● **TASK TO COMPLETE**: Transcribe, exactly and without pictures, the lines below from the line with "Asp31Ser beside target" to the line with "Phe68Leu and Asp65Asn", both ends included, and no others.
START ENTRIES PROVIDED
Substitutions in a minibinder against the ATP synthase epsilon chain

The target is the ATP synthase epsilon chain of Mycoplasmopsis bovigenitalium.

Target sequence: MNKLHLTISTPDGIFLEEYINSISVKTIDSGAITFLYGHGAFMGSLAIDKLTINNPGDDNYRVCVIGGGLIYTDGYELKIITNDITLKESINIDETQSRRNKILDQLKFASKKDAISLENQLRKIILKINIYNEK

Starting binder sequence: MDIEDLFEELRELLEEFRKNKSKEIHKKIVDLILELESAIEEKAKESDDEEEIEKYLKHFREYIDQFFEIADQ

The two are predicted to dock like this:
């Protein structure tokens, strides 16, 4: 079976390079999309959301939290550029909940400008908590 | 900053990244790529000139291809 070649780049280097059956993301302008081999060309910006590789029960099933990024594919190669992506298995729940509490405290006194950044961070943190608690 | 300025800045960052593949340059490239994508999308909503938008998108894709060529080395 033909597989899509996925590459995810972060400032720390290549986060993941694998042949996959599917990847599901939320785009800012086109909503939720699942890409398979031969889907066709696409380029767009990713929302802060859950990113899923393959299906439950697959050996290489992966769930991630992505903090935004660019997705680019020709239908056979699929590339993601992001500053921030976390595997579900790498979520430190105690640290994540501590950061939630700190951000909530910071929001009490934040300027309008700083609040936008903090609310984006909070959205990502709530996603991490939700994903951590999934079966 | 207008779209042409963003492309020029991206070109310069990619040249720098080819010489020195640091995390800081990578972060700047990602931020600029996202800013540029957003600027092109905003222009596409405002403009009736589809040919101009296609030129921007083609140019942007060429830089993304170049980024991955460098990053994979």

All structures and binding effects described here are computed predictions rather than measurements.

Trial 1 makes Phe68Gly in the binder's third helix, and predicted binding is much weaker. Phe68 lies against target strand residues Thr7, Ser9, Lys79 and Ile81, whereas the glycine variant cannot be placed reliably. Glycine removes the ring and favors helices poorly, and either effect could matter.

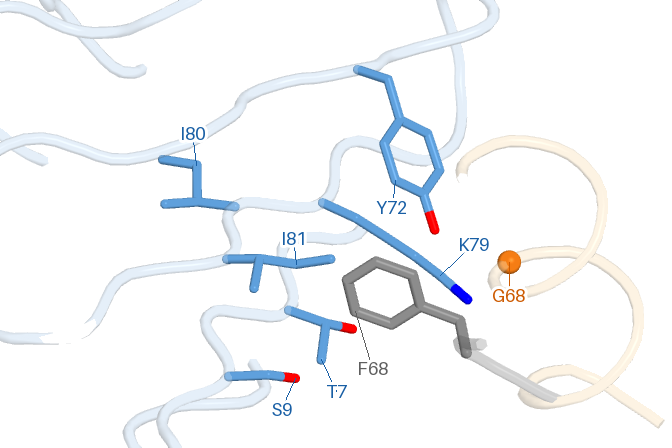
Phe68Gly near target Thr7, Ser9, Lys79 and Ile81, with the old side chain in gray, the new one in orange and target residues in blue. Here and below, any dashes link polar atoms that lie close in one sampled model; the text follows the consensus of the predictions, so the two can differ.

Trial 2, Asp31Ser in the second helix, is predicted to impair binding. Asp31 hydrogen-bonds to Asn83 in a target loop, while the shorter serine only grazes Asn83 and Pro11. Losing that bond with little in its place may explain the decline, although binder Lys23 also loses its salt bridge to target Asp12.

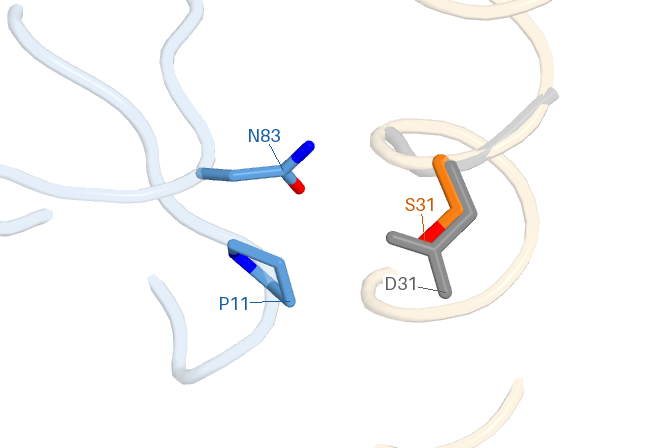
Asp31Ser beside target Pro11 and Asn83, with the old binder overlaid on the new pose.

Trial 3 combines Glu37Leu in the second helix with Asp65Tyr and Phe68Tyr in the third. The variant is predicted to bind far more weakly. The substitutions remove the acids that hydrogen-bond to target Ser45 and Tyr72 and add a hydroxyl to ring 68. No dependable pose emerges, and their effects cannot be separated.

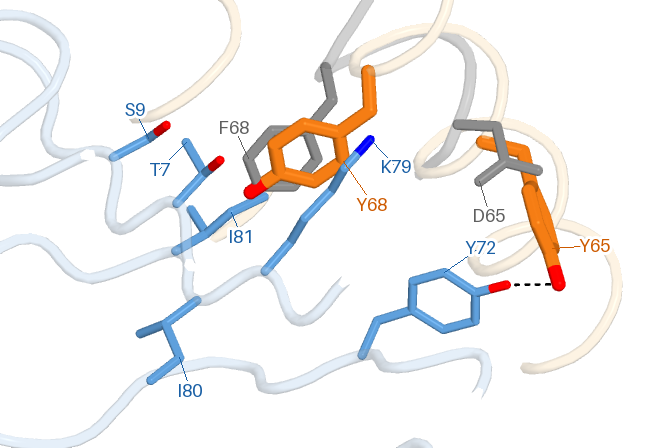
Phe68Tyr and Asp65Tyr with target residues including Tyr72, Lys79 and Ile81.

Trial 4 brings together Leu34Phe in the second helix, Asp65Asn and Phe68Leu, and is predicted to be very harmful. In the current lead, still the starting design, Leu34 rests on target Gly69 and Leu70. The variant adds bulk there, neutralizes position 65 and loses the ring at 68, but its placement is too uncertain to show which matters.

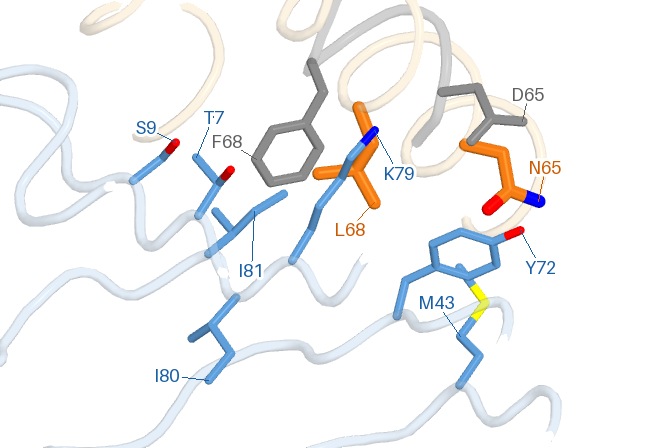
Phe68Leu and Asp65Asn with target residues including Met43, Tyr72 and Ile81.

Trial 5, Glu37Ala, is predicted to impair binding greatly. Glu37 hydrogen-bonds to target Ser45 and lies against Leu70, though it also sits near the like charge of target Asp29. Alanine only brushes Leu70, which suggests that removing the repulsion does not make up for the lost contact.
END ENTRIES PROVIDED
● **ANSWER TO THIS TASK**:
Asp31Ser beside target Pro11 and Asn83, with the old binder overlaid on the new pose.

Trial 3 combines Glu37Leu in the second helix with Asp65Tyr and Phe68Tyr in the third. The variant is predicted to bind far more weakly. The substitutions remove the acids that hydrogen-bond to target Ser45 and Tyr72 and add a hydroxyl to ring 68. No dependable pose emerges, and their effects cannot be separated.

Phe68Tyr and Asp65Tyr with target residues including Tyr72, Lys79 and Ile81.

Trial 4 brings together Leu34Phe in the second helix, Asp65Asn and Phe68Leu, and is predicted to be very harmful. In the current lead, still the starting design, Leu34 rests on target Gly69 and Leu70. The variant adds bulk there, neutralizes position 65 and loses the ring at 68, but its placement is too uncertain to show which matters.

Phe68Leu and Asp65Asn with target residues including Met43, Tyr72 and Ile81.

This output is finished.